SUPPLIED MATERIAL: Begin
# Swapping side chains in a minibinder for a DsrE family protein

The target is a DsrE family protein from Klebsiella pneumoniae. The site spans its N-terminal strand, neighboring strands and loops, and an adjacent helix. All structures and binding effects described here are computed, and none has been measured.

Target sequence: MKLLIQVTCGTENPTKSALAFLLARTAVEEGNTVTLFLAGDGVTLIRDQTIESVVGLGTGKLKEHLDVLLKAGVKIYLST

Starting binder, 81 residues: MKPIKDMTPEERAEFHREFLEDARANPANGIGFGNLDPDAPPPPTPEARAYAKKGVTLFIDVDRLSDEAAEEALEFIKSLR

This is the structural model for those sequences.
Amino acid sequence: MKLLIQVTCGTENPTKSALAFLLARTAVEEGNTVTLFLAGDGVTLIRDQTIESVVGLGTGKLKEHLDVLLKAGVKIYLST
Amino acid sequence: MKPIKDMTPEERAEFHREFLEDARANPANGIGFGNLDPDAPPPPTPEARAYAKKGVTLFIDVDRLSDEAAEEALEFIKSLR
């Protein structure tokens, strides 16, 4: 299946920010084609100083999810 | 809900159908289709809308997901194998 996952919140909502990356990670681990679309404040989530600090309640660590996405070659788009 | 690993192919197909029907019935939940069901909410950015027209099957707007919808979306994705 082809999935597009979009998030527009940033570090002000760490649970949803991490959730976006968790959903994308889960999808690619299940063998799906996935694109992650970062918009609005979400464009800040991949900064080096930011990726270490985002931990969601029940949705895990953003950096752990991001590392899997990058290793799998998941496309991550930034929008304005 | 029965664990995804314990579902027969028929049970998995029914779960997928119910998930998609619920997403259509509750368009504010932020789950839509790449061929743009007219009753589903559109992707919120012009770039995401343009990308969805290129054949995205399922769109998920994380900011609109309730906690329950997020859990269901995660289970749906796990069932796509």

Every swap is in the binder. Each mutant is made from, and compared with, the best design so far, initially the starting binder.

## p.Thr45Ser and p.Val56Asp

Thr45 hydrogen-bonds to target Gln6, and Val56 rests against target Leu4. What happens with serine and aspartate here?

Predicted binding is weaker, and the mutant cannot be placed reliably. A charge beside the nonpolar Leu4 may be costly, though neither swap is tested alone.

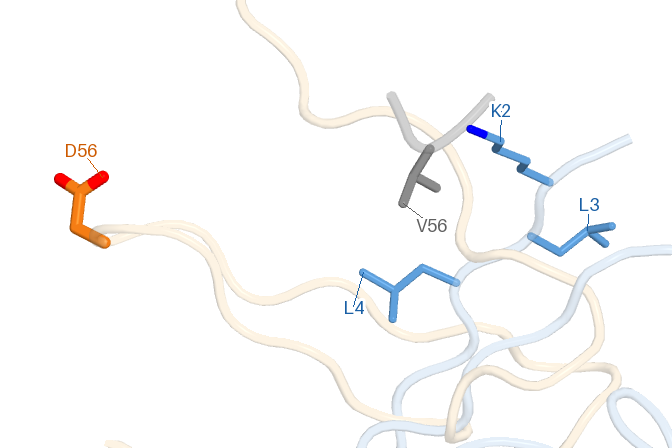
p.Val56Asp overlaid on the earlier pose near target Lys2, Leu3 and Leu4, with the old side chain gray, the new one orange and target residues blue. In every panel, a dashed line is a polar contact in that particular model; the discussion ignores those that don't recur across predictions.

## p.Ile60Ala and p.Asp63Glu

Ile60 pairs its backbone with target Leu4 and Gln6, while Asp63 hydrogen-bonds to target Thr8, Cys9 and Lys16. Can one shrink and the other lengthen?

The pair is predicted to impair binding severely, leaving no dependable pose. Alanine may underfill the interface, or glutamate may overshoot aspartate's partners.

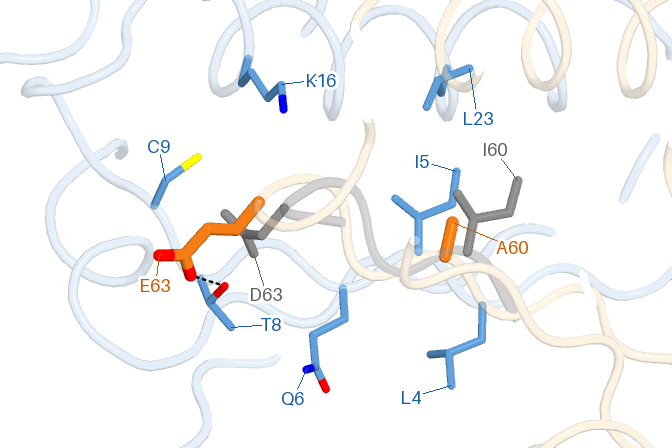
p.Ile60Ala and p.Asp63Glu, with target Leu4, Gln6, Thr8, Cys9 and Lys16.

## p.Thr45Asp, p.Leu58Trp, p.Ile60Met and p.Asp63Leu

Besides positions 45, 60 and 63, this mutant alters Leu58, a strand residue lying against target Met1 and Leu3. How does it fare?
SUPPLIED MATERIAL: End
▸ **WHAT TO PRODUCE**
Would you please print only the lines running from the one with "Every swap is" to the final line of the entries above, exactly as written and without pictures?

▸ **WRITTEN SOLUTION**
Every swap is in the binder. Each mutant is made from, and compared with, the best design so far, initially the starting binder.

## p.Thr45Ser and p.Val56Asp

Thr45 hydrogen-bonds to target Gln6, and Val56 rests against target Leu4. What happens with serine and aspartate here?

Predicted binding is weaker, and the mutant cannot be placed reliably. A charge beside the nonpolar Leu4 may be costly, though neither swap is tested alone.

p.Val56Asp overlaid on the earlier pose near target Lys2, Leu3 and Leu4, with the old side chain gray, the new one orange and target residues blue. In every panel, a dashed line is a polar contact in that particular model; the discussion ignores those that don't recur across predictions.

## p.Ile60Ala and p.Asp63Glu

Ile60 pairs its backbone with target Leu4 and Gln6, while Asp63 hydrogen-bonds to target Thr8, Cys9 and Lys16. Can one shrink and the other lengthen?

The pair is predicted to impair binding severely, leaving no dependable pose. Alanine may underfill the interface, or glutamate may overshoot aspartate's partners.

p.Ile60Ala and p.Asp63Glu, with target Leu4, Gln6, Thr8, Cys9 and Lys16.

## p.Thr45Asp, p.Leu58Trp, p.Ile60Met and p.Asp63Leu

Besides positions 45, 60 and 63, this mutant alters Leu58, a strand residue lying against target Met1 and Leu3. How does it fare?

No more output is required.